In modeling processes, parametric study or sensitivity analysis is commonly conducted to assess the impact of model input/autonomous parameters on its object/output parameter(s). For this purpose, the virtual influence of an input/autonomous parameter on the corresponding object/output(s) was achieved by varying the intended input parameter and considering the fixed values for the other variables [47,48,49]. Besides, the available common methods of sensitivity analysis can be utilized. In the current paper, parametric study was conducted based on the method of cosine amplitude which is the most used sensitivity analysis approach in the engineering fields [50,51,52,53,54,55,56,57]. The following equation is generally applied to calculate the weight of the input/autonomous variables (rij) on the object/output(s) in this sensitivity analysis method.

$$r_{ij} = {{\sum\limits_{k = 1}^{m} {x_{ik} x_{jk} } } \mathord{\left/ {\vphantom {{\sum\limits_{k = 1}^{m} {x_{ik} x_{jk} } } {\sqrt {\sum\limits_{k = 1}^{m} {x_{ik}^{2} \sum\limits_{k = 1}^{m} {x_{jk}^{2} } } } }}} \right. \kern-0pt} {\sqrt {\sum\limits_{k = 1}^{m} {x_{ik}^{2} \sum\limits_{k = 1}^{m} {x_{jk}^{2} } } } }}.$$
(11)

In the above equation, \(x_{ik}\) is the kth input/autonomous parameter and \(x_{jk}\) is the corresponded kth model object/output of those input value.

Here, the influences of input variables on PZs around the power station cavern in the FIS model were calculated using the Eq. (11). The results of FIS model sensitivity analysis for determining PZ in different points around the powerhouse are graphically demonstrated in Fig. 10. According to this figure, lateral stress coefficient, rock mass modulus, overburden depth, lateral stress coefficient and rock mass rating are the most effective parameters on PZ at the middle points of roof, floor, left sidewall and right sidewall, and at the key point, respectively. In contrast, the tensile strength was defined as the least effective parameter on PZ at all of the above-mentioned points.

Fig. 10
figure 10

Influence values of input variables on PZ at different points around the powerhouse cavern

10 Conclusions

Estimation of PZ around the power station caverns at different points including middle points of roof, floor, left sidewall and right sidewall along with the key points was studied in this research. For this purpose, two new methodologies including NA and FIS models along with the MVR analysis were proposed. The following key conclusions can also be drawn:

  • On the basis of the numerical analysis outputs, an optimum empirical equation was extracted to determine PZs at the middle point of powerhouse sidewall and its key point.

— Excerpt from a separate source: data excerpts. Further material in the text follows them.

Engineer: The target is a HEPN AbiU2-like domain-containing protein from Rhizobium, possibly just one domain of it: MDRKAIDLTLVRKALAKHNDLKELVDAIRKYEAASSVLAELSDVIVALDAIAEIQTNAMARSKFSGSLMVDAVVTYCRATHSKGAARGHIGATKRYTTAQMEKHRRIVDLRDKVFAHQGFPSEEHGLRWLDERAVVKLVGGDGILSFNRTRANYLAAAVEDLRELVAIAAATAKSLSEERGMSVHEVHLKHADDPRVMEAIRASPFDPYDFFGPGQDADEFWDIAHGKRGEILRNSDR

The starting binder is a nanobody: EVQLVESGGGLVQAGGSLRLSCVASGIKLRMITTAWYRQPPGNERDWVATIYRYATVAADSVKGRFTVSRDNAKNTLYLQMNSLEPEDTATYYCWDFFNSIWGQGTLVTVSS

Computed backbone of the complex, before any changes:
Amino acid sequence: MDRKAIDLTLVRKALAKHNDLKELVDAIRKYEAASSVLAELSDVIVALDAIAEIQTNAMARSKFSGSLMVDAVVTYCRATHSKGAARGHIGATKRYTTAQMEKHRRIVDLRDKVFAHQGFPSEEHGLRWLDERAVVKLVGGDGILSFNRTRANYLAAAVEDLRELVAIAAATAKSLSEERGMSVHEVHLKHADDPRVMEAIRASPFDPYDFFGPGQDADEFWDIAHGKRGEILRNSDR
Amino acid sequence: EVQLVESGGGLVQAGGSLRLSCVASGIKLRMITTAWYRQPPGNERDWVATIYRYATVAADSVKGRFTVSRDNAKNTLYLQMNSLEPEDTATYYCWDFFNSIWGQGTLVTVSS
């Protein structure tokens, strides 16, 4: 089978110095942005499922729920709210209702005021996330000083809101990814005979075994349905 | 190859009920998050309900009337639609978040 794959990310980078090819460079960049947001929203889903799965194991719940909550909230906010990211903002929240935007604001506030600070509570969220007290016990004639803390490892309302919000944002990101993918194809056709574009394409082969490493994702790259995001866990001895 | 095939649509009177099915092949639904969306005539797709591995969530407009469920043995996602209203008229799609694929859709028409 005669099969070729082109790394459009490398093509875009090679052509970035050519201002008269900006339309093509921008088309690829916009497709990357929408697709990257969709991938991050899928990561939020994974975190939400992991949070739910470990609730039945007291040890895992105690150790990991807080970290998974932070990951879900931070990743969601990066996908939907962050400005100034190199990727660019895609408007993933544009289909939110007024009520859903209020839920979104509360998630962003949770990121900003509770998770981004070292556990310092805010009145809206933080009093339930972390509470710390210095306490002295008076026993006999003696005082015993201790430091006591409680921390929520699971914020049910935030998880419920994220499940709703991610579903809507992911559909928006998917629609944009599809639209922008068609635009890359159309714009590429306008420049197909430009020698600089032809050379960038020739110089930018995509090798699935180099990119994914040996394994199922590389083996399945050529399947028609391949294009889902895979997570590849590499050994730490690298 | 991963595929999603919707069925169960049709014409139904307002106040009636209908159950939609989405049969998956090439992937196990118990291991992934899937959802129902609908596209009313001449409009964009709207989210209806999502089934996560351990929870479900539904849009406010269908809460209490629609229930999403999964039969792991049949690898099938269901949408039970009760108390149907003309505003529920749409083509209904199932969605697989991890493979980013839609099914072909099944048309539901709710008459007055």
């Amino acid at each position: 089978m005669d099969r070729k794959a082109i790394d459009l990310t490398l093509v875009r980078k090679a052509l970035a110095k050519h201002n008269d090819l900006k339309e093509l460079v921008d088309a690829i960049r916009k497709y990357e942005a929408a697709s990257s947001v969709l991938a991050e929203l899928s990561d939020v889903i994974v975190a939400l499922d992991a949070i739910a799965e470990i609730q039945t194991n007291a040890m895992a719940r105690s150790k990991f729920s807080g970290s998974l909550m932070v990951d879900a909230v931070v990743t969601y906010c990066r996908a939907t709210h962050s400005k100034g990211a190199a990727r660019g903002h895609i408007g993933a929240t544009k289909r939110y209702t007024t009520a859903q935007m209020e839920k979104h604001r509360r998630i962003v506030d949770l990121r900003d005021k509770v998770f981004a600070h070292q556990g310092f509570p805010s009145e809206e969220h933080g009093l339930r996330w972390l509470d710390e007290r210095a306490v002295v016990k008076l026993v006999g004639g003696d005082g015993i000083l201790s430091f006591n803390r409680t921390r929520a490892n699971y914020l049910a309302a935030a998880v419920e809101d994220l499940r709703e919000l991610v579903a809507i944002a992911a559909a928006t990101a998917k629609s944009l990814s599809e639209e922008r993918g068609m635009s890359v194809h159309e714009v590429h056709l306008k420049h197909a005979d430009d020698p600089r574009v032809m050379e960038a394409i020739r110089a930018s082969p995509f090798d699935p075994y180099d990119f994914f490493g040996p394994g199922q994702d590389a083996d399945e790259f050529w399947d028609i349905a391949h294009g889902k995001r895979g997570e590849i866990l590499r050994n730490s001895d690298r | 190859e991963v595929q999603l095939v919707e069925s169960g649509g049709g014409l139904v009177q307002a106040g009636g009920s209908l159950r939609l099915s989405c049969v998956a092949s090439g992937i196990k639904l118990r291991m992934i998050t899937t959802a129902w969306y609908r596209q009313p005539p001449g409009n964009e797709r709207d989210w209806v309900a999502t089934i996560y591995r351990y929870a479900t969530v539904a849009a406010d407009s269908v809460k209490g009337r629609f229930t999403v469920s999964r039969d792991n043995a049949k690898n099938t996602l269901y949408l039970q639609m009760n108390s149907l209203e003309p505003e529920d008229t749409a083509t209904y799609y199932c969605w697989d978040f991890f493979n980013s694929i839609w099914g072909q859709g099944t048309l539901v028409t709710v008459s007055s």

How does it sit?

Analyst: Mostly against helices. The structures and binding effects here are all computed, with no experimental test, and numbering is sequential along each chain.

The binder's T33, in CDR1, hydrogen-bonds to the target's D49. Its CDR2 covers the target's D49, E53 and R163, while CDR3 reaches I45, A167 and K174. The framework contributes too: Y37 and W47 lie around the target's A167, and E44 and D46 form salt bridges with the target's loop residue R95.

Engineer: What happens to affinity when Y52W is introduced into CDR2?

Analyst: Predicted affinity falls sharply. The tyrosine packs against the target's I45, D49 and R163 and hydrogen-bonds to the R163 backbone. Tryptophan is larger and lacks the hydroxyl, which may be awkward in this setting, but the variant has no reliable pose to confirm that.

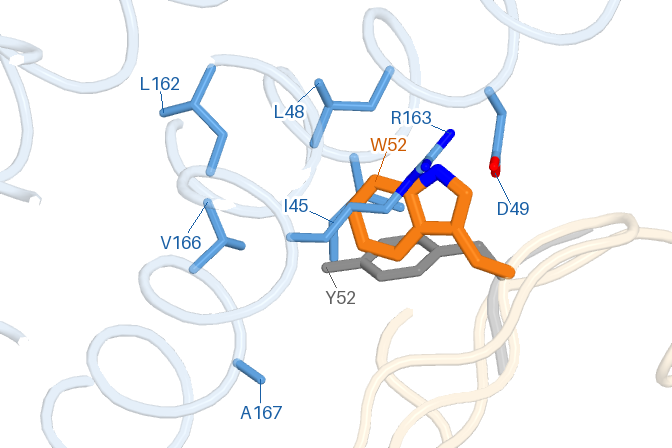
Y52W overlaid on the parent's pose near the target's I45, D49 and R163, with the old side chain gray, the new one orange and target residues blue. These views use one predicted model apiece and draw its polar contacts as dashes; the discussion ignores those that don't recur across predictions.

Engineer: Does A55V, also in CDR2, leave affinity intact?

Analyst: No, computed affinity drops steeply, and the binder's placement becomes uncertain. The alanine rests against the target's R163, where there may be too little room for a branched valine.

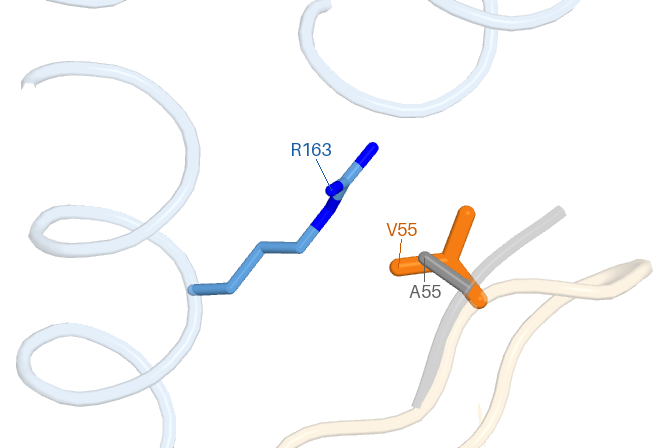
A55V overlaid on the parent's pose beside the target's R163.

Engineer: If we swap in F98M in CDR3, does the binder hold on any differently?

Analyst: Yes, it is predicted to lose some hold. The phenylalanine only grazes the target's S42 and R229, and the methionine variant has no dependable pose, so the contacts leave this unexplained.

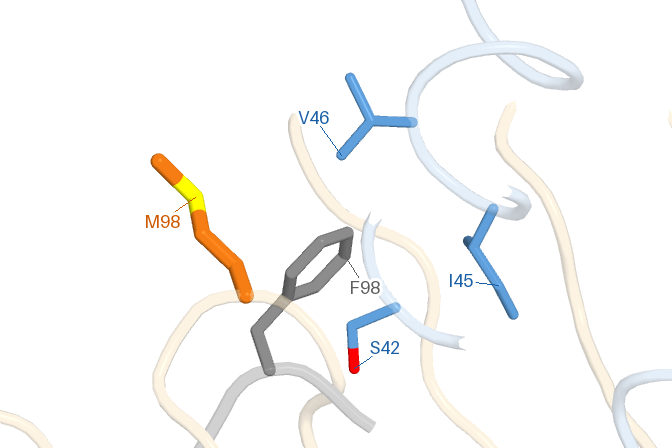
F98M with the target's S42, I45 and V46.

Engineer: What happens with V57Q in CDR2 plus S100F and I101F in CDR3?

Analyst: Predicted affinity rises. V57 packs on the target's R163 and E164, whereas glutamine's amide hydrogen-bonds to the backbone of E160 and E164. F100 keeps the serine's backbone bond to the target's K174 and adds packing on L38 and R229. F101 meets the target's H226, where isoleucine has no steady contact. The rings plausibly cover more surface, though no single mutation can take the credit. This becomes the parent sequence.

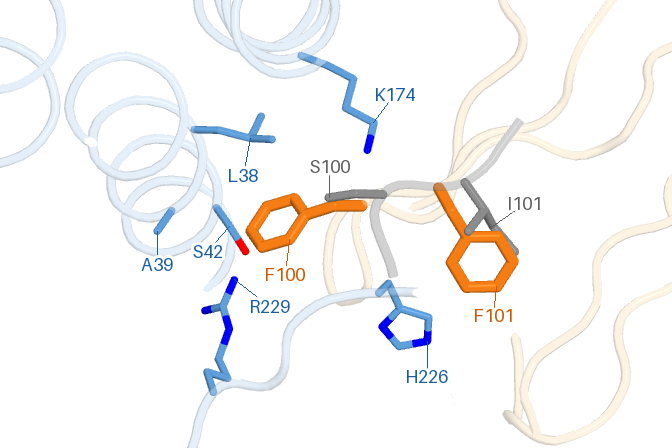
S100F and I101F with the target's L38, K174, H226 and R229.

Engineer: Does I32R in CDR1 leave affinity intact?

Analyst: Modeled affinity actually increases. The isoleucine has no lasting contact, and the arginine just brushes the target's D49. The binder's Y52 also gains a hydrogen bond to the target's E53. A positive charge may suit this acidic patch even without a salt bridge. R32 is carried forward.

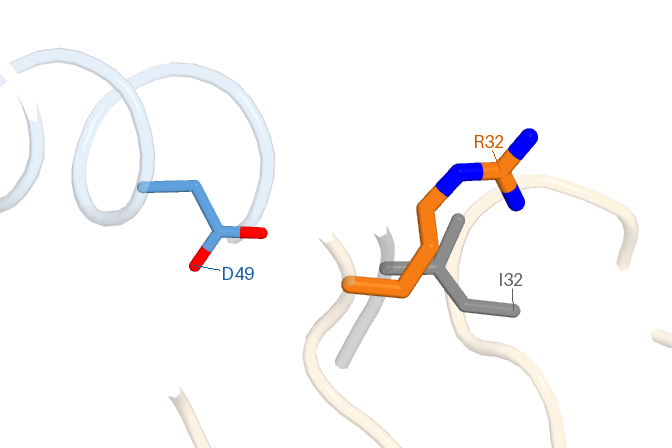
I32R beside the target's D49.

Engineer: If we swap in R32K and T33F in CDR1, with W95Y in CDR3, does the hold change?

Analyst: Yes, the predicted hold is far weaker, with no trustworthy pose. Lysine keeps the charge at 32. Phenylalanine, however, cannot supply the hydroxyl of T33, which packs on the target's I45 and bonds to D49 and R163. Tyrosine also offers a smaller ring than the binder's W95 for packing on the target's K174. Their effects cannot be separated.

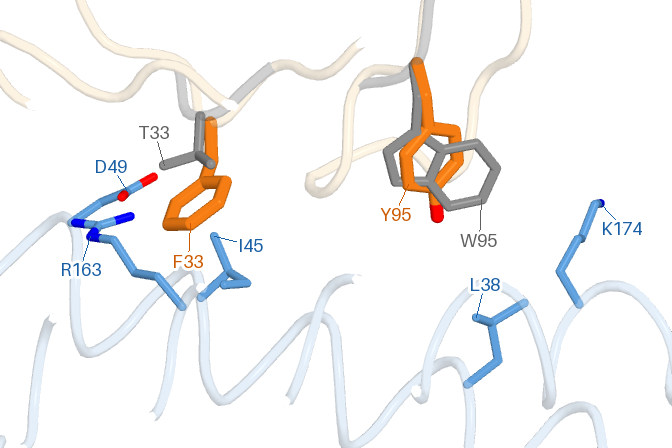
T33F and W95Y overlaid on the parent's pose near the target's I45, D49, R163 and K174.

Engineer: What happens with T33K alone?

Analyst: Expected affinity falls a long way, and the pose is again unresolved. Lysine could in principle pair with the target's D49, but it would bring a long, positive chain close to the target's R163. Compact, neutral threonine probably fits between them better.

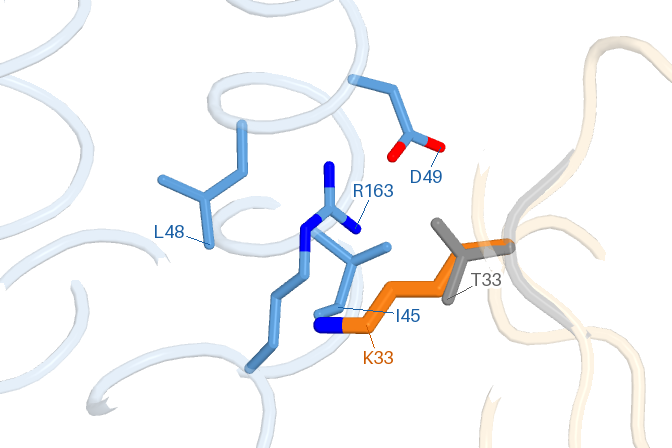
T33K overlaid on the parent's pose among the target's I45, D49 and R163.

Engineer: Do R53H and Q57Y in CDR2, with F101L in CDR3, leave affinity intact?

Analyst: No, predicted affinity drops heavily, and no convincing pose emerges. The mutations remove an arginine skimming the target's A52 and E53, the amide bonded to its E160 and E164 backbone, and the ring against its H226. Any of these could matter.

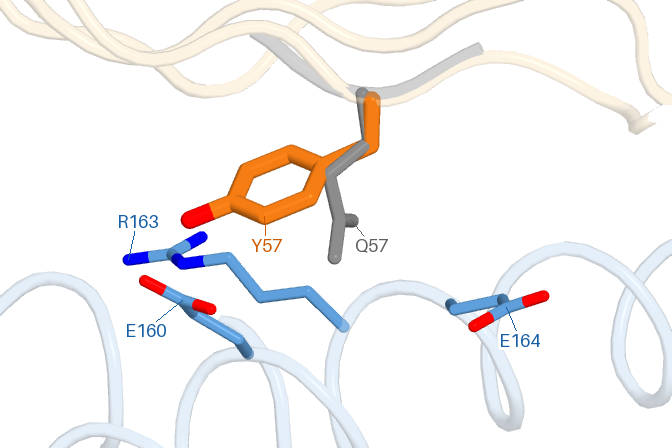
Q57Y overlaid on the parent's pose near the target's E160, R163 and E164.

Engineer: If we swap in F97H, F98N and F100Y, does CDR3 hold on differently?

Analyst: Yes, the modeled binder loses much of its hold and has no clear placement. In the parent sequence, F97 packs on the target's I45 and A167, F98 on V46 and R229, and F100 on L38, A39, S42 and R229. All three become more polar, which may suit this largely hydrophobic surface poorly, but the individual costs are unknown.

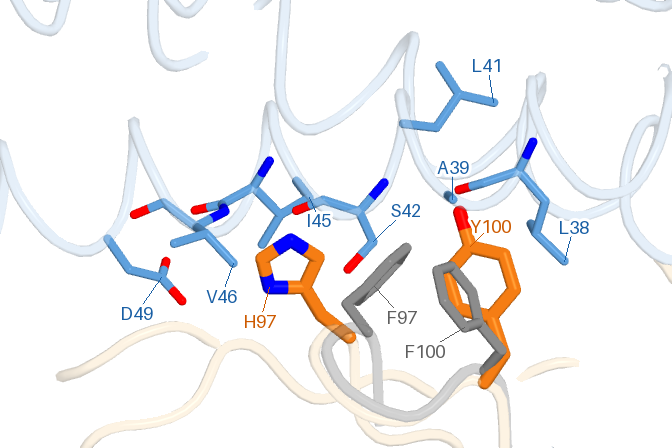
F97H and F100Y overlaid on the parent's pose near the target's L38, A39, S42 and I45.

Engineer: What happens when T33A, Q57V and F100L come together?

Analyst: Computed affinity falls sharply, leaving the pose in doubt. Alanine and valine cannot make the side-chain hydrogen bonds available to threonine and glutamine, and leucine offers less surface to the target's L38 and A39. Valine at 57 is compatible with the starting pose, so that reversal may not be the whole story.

  • The FIS and MVR models were constructed based on the numerous data series resulted from the numerical experiments.

  • To evaluate the proposed models, statistical assessment indices including R, E, Ea, Er and NRMSE were utilized. Comparison results proved the higher validity of the NA and FIS models compared to the MVR. However, the MVR model can be applied to situations in which the relative approximation would be satisfied.

  • Parametric study was conducted to assess the impact of input variables on the outputs. Accordingly, it was found that lateral stress coefficient, rock mass modulus, overburden depth, lateral stress coefficient and rock mass rating are the most effective variables on PZ at roof, floor, left sidewall, right sidewall and key point, respectively. However, tensile strength was proved as a least effective variable on the output at all the above-mentioned five points.

  • Considering the above results, it can be concluded that three main findings were achieved from this research. Firstly, a verified numerical-based equation was developed for PZ estimation at the key points and middle point of the powerhouse right sidewalls. Secondly, a powerful worldwide FIS model was developed to predict the plastic zones around the caverns. Finally, plastic zones at roof, floor and side walls along with the key point or maximum plastic zone can be simultaneously estimated from this research outputs. This helps in obtaining the comprehensive knowledge of the cavern environments and precise designing of its related support systems.